Wednesday, February 22, 2012

How to enjoy sex after menopause


Soon after women hit the menopause stage, they start worrying about having sex. Will it hurt? Will my appetite for sex go away?

But the reality of the matter is that women can enjoy a healthy and vigorous sex life even after menopause. Often times, the definition of 'good sex' might change post-menopause. The key lies in identifying what is pleasurable for you and how you wish to continue being sexually active. Here's how you can enjoy sex even years after hitting menopause.

Managing hormones. Soon after women hit the menopause stage, they tend to have low levels of estrogen and progesterone - the prime sex hormones. Furthermore, this can make sexual activity uncomfortable by leading to tiny tears in the vaginal walls. You can work your way around lowered hormonal balance by using lubricants, indulging in lengthier foreplay, and even some estrogen cream.

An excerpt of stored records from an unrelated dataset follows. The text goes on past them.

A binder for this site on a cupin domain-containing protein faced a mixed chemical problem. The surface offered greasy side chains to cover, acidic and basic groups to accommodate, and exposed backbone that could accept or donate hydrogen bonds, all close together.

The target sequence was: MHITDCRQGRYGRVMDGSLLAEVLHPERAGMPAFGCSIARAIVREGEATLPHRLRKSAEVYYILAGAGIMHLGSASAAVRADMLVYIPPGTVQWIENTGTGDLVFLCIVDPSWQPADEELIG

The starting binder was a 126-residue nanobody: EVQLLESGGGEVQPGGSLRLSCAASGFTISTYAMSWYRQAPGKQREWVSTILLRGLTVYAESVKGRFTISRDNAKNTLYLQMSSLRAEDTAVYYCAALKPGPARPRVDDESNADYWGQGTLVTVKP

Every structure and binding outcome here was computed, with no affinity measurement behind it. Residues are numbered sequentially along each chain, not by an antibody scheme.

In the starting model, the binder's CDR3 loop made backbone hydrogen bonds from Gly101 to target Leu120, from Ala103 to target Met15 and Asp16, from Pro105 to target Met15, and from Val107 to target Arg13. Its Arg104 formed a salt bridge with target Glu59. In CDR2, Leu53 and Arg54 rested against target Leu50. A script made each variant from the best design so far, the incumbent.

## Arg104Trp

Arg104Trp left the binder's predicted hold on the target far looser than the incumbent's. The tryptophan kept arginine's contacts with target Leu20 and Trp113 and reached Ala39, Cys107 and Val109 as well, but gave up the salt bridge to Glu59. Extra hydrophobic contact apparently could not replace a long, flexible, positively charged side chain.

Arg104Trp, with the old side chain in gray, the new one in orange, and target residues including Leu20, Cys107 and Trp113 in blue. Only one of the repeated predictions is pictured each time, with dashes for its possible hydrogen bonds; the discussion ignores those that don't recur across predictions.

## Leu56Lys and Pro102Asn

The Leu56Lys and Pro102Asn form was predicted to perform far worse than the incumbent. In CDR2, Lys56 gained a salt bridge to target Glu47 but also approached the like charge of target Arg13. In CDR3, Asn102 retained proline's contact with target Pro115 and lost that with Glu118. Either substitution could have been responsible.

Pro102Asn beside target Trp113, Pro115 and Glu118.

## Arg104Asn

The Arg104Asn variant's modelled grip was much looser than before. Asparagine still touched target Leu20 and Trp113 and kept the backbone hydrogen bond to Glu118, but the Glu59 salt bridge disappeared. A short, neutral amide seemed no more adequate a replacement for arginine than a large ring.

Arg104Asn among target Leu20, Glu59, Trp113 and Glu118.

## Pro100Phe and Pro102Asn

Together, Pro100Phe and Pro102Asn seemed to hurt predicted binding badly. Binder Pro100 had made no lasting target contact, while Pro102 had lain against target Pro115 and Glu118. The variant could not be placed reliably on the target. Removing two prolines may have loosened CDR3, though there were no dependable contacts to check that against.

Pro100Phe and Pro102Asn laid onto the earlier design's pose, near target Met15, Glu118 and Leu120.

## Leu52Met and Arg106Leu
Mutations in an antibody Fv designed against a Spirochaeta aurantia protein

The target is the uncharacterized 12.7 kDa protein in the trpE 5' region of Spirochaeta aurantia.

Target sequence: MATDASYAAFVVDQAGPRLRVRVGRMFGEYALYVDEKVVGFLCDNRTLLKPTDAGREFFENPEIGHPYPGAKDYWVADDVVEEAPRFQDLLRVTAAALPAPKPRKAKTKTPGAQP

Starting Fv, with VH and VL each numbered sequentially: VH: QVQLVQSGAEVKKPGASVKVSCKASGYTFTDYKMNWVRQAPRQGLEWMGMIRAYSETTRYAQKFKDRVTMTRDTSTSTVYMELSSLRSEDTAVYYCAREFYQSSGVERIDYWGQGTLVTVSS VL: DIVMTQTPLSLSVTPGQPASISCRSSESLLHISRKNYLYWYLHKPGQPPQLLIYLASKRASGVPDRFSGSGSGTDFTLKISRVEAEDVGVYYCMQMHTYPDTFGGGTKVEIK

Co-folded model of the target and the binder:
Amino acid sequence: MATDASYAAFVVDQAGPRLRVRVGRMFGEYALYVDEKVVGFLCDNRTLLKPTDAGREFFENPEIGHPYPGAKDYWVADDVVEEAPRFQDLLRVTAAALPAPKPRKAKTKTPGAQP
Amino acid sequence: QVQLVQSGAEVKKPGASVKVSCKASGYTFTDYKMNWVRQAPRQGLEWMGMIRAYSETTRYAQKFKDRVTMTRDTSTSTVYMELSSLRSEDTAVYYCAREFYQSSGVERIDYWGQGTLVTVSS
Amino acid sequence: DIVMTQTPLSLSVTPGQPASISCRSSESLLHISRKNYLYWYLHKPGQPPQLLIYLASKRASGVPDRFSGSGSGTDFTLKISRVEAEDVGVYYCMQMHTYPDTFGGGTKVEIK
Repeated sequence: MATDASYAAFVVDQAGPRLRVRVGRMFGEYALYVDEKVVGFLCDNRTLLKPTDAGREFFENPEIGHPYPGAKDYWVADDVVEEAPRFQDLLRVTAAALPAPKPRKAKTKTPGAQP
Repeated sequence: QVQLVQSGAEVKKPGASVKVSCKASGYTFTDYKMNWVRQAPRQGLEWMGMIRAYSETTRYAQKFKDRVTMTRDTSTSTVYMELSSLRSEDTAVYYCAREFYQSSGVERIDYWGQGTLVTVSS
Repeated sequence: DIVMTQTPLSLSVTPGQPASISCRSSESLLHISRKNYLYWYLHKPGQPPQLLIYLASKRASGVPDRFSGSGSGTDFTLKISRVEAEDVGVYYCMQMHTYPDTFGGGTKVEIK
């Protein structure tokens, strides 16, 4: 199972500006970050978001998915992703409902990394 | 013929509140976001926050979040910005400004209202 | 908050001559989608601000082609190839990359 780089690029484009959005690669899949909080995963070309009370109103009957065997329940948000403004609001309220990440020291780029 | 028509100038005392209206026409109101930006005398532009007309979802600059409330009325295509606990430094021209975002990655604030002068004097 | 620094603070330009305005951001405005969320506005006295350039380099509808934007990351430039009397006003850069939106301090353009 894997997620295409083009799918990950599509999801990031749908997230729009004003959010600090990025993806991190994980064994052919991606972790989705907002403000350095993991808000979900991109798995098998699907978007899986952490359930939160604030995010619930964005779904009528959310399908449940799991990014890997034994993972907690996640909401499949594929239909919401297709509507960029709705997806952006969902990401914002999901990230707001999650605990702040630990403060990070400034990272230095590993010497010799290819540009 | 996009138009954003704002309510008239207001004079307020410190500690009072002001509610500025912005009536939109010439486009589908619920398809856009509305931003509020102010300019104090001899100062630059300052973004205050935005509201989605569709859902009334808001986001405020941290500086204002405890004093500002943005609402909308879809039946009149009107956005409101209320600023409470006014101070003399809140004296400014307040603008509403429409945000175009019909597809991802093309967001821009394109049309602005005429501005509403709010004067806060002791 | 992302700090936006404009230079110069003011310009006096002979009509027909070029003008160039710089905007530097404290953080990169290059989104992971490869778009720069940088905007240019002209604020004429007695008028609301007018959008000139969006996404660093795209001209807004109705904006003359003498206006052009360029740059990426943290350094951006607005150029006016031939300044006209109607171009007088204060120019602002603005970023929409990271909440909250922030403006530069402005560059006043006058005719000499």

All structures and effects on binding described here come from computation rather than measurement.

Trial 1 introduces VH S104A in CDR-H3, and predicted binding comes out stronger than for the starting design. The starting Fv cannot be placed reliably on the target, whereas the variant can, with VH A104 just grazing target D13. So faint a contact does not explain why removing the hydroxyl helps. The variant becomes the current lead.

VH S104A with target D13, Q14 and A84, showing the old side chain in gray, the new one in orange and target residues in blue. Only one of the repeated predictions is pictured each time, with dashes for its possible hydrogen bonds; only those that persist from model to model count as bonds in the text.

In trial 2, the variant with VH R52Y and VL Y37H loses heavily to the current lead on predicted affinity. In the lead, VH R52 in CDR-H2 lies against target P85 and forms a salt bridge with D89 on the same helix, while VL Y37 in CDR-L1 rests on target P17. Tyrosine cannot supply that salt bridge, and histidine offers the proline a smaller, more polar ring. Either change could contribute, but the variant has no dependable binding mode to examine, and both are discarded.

Your desire for sex may plummet because of the low levels of testosterone in your body or because of age-linked health conditions. Medically it is suggested that you should not be focused on achieving orgasm, but you should start enjoying each other's bodies and compatibility. Don't rely too much on unnecessary drugs and always make it a point to talk to your doctor before starting any new medication routine, as it may have an adverse affect on your sexual desire. Masturbating, sensual massages, kissing, cuddling and maintaining open channels of communication are all essential to revive your interest in sex life.

Masturbation can come to your rescue. Often seen as unnatural, masturbating is a self-assuring sexual activity that can be quite helpful. Infact, if you masturbate you can find your trigger points, which you can then share with your sexual partner for a better sexual relationship. Masturbation per se does not cause any health conditions. However if you do it in excess, it can be categorized as an addiction for which one might need a sexologist's help.

Sex therapy and counselling is helpful. If everything else fails, and you continue experiencing a lack of sexual desire, you can always go for sex therapy or counselling. Therapists will help you in sorting your feelings out in detail. A counsellor or therapist will help you deal with any lack of communication, insecurities and other psycosexual issues that might be hampering your sex life. They may also suggest additional strategies for dealing with sex problems, besides suggesting medical treatment.

Hormone replacement therapy. The primary aim of dealing with menopause is providing symptomatic relief and adding some zing to your sex life. It may include lifestyle changes or hormone therapy, or treatment of specific symptoms with non hormonal medications. Nowadays, hormone replacement therapy (HRT), is only suggested for women with severe symptoms and those who do not respond to other treatment modalities. Women with severe hot flashes, night sweats, mood swings, or vaginal dryness should be prescribed HRT only after discussing the benefits and risks of hormone therapy.

A healthy lifestyle is a must. It is never too late to work those lethargic muscles out and feel young all over again. And, if it adds an edge to your sexual life, they why not! Strengthen your vaginal walls and pelvic floor muscles through Kegel exercises as it will help you in achieving better orgasm. Please note you should not perform Kegel exercises with a full bladder or while urinating. If done so, it can actually weaken the muscles as well as lead to incomplete emptying of the bladder, which increases the risk of urinary tract infection.